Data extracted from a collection
*** Begin section ***

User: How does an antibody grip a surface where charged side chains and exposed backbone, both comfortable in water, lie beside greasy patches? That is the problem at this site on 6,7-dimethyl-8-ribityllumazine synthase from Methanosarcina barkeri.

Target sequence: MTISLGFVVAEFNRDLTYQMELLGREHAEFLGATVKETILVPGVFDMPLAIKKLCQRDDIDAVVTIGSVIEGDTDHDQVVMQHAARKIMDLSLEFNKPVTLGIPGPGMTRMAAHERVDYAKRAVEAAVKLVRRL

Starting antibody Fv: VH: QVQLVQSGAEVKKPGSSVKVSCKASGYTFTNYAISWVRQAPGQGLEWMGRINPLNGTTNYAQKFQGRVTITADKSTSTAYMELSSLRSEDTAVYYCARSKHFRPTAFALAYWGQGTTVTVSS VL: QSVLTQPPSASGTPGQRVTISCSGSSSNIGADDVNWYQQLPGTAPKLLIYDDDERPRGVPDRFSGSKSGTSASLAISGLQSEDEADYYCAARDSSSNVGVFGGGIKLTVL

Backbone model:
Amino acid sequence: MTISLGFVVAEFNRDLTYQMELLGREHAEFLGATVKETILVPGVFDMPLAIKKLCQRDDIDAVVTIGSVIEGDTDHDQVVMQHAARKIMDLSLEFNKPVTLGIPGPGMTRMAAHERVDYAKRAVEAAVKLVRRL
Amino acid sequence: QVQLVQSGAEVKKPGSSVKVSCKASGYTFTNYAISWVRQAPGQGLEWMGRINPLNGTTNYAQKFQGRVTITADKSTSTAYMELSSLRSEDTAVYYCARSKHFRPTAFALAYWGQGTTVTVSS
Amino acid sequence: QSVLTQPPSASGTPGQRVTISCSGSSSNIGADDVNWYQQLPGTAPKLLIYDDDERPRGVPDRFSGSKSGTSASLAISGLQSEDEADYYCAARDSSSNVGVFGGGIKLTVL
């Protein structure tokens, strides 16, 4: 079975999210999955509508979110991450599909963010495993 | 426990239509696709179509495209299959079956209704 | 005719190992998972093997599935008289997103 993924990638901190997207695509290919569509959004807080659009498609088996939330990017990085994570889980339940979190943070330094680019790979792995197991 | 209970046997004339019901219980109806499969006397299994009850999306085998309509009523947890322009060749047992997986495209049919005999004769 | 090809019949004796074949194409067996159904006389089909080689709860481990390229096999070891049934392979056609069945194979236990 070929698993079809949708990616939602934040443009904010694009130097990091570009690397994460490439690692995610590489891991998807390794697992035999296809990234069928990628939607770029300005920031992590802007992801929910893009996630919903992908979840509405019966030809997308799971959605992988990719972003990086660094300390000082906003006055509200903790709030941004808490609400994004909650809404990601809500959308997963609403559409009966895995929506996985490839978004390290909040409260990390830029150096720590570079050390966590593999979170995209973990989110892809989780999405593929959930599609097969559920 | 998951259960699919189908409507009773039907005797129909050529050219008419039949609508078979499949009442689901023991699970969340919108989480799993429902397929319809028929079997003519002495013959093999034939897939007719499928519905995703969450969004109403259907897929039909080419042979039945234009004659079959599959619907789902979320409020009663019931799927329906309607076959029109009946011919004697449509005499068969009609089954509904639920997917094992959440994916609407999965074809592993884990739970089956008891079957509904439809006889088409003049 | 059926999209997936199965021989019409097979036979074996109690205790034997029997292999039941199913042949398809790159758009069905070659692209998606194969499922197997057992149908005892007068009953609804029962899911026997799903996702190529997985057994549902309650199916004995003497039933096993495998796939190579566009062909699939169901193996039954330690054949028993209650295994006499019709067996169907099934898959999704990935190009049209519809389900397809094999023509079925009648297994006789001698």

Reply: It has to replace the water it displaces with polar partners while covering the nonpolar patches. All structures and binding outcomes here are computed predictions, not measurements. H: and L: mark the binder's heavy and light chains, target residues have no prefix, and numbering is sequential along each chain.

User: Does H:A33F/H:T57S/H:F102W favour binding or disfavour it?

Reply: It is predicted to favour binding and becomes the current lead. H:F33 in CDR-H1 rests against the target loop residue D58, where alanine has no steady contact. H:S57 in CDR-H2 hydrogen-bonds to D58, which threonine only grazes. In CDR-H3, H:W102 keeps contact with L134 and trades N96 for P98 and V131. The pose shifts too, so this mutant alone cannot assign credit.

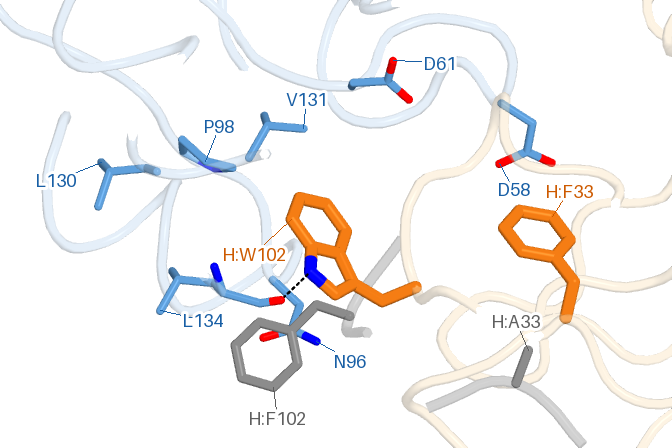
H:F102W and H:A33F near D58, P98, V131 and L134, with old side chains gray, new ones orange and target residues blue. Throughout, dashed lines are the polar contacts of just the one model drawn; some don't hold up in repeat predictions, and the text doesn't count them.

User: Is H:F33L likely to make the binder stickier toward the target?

*** End section ***

_YOUR GOAL_
Your answer should be the lines above that contain the word "model", copied out.

_RESPONSE AREA_
Backbone model:
H:F102W and H:A33F near D58, P98, V131 and L134, with old side chains gray, new ones orange and target residues blue. Throughout, dashed lines are the polar contacts of just the one model drawn; some don't hold up in repeat predictions, and the text doesn't count them.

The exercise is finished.